Starting with Bradbury, in his novel, he argues that the distractions of technology does not lead to happiness, but dissatisfaction and harm. For example, Montag was very contempt with his life in the beginning of the story. He was a product of his society. He loved his job and was partaking in the same distractions everyone else was. However, Clarisse challenged his lifestyle with numerous questions. One question really opened his eyes. She asked, “Are you happy?”. This question bothered him so much that “He felt his smile slide away, melt, fold over and down on itself like a tallow skin [...] Darkness. He was not happy”. He realized that for the past thirty years of his life he mistook happiness for distraction. Bradbury uses Clarisse to ignore “his authority by openly questioning whether he can even think” and to easily see through his ‘“mask” of happiness and into his deeper discontent”. Montag’s wife is another prime example of someone who tries to find happiness in her technology. She spends hours of her day watching her “family” on television and listening to the seashell radio. However, when Montag comes home one night, he finds the crystal bottle that was filled with sleeping pills now laying “uncapped and empty in the light of the tiny flare”. His wife was laying there in the dark overdosing. Mildred believes she is content with life, but the distraction of technology blinded her of her true dissatisfaction and almost lead her to her demise. Bradbury wants readers to see that “something has happened to everybody, that under the 'mask of happiness' lies a great emptiness”. In Fahrenheit 451 it is clearly depicted that distractions do not equate happiness.

Similarly, in Oryx and Crake, Atwood urges readers to not to not equate distractions with happiness because individuals will continually be dissatisfied with life. For example, Jimmy came from a privileged family who lived in the Compounds. The purpose of the compounds was to “maintain a secure, unthreatened way of life by keeping visible suffering such as poverty and violence outside their walls”. The people living in the compounds have the best of everything but are living a false life. The only way they can see the outside hardships is “accessible only through media outlets as distant objects, products made available for consumption”. When they do see the chaos happening in the outside world, it is just another form of distraction because they view it as entertainment and not an actual issue. We see this when Crake and Jimmy would hang out after school. They would spend their time surfing the internet and watching execution videos, child pornography, the Noodie News, and so many other uncensored sites just for fun. Crake would use his “Uncle Pete’s private code” in order to have access to the more “disgusting and forbidden sites and bills everything to his Uncle’s account. However, even though Jimmy’s mother has a seemingly perfect life, she shows us that the distractions embedded in the compounds did not bring her happiness. She was often a very depressed lady. Jimmy often found it hard to even get a reaction out of her because she was so detached from everything. He found himself even just trying to make her angry because “Anything was better than the flat voice, the blank eyes, the tired staring out the window”. She decides to leave the compounds for the Pleeblands because she can “no longer participate in a lifestyle that is meaningless in itself”. Atwood uses the example of Jimmy’s mother to show readers that even with a privileged life, the distractions caused her to be dissatisfied with life.

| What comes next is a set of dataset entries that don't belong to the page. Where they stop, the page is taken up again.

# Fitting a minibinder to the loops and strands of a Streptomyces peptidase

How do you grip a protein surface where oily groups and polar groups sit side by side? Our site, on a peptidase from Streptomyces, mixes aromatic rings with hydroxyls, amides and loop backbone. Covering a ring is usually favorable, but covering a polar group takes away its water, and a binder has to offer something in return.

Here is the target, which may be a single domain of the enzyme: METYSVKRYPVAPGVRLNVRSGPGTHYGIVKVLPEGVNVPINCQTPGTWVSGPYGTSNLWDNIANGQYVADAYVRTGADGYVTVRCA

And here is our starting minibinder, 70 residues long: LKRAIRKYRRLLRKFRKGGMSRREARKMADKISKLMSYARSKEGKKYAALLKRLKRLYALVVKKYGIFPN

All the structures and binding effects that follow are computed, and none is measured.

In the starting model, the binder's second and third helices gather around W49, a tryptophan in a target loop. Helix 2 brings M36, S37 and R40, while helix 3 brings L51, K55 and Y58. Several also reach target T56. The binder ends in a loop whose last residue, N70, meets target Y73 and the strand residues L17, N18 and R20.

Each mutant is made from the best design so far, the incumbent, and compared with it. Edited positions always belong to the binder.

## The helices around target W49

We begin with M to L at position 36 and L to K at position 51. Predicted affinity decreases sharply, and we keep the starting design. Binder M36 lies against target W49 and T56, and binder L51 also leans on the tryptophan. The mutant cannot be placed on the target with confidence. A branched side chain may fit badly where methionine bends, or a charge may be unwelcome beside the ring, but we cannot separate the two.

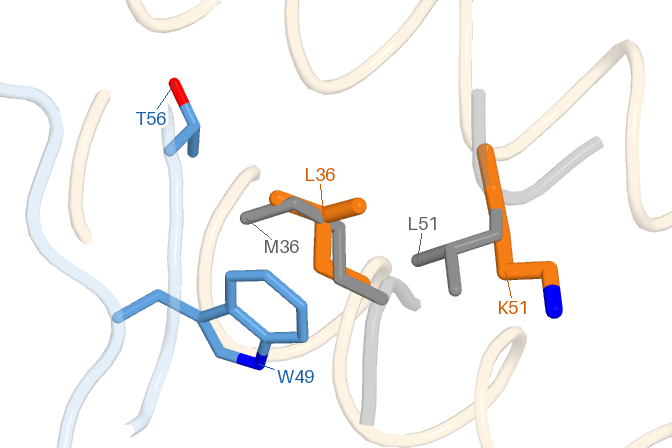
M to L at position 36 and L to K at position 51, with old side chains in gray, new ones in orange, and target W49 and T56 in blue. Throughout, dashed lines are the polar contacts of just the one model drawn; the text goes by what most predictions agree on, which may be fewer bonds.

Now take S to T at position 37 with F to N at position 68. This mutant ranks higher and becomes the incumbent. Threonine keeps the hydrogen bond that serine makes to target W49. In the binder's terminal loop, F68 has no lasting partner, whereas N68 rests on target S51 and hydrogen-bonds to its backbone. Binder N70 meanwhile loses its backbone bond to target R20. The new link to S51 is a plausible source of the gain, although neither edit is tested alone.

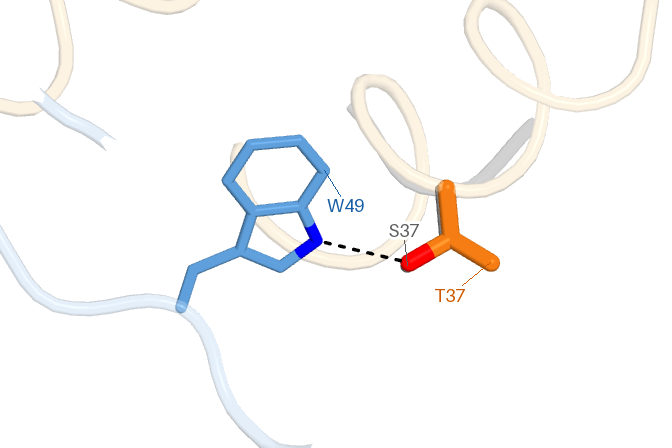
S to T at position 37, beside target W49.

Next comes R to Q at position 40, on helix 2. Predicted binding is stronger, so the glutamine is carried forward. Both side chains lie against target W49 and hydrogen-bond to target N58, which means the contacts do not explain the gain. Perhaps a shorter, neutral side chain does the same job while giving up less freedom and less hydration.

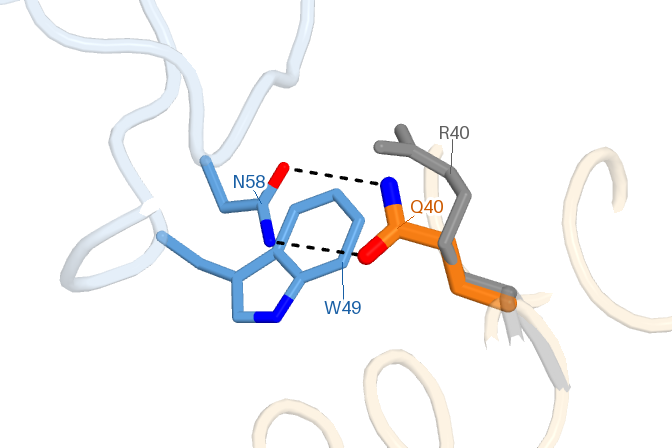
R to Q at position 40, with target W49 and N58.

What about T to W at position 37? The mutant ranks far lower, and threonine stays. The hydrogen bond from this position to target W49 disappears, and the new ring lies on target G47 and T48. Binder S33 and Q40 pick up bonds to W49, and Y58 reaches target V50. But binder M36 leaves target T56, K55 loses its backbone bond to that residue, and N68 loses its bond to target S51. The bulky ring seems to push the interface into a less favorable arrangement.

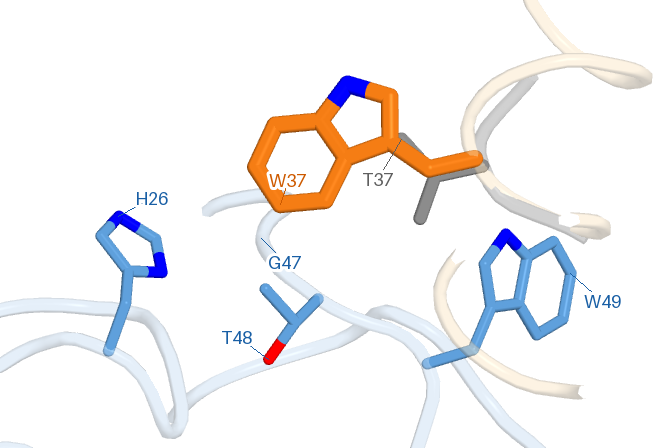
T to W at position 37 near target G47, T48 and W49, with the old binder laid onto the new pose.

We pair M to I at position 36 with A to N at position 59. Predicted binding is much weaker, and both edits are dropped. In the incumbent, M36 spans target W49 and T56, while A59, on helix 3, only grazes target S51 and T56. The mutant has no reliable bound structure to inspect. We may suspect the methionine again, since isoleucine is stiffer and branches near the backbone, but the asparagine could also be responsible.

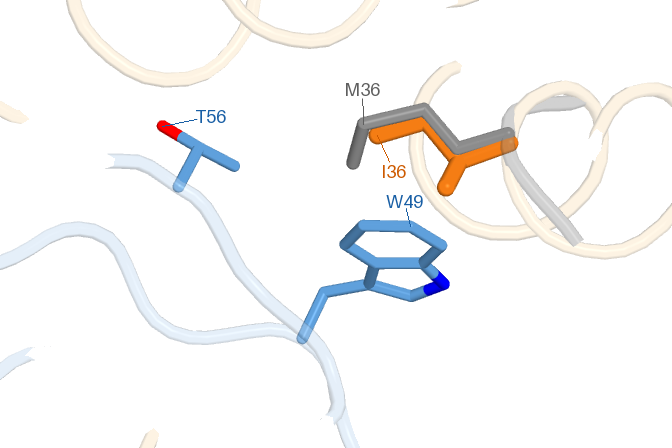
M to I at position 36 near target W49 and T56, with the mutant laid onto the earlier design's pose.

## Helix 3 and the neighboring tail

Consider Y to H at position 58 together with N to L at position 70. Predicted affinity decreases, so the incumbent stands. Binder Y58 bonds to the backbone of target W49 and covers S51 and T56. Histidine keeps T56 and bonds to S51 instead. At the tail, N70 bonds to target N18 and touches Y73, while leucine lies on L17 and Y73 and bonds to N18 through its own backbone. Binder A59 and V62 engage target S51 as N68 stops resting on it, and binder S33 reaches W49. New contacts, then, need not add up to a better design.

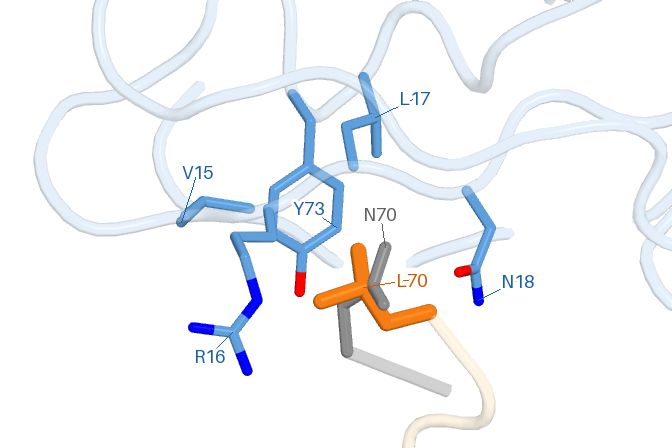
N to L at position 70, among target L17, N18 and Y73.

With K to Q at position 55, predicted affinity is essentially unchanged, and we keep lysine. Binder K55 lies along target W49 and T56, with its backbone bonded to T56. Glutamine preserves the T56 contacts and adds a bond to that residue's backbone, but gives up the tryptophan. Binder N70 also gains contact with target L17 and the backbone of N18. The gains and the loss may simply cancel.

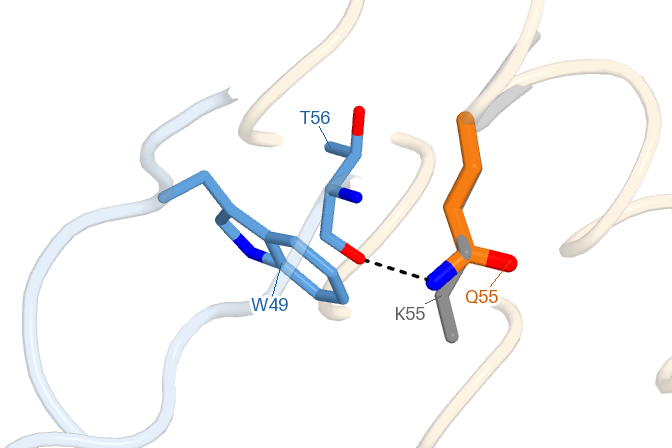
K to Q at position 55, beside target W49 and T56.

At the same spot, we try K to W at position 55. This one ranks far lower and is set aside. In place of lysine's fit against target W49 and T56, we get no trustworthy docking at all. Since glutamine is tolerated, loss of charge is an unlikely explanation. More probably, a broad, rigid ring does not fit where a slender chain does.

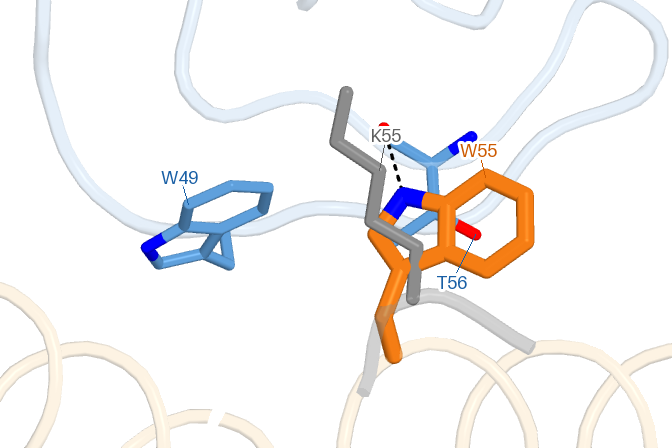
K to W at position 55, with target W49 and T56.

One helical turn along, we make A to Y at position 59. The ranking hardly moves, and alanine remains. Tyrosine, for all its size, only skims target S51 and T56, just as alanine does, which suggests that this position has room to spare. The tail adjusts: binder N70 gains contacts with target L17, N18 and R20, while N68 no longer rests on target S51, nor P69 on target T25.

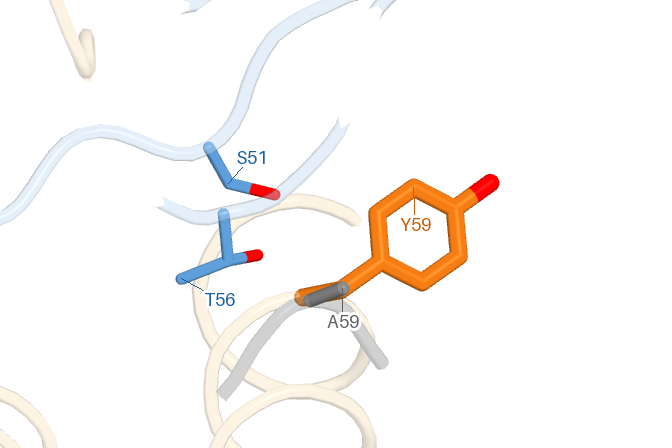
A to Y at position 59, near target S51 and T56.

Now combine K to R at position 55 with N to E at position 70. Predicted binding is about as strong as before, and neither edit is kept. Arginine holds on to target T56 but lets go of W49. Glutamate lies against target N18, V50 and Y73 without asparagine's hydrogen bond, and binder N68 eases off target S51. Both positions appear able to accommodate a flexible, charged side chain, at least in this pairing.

In conclusion, Ray Bradbury and Margret Atwood in their books Fahrenheit 451 and Oryx and Crake show readers that happiness is not equated with distractions. Ray Bradbury shows his readers that the distraction of technology in Fahrenheit 451 does not bring happiness but dissatisfaction and harm. Margret Atwood similarly urges readers in her book to not equate happiness with distractions because individuals with continually be dissatisfied with life. So, in a present world where technology and distractions are constantly present, can we really say that we are happy?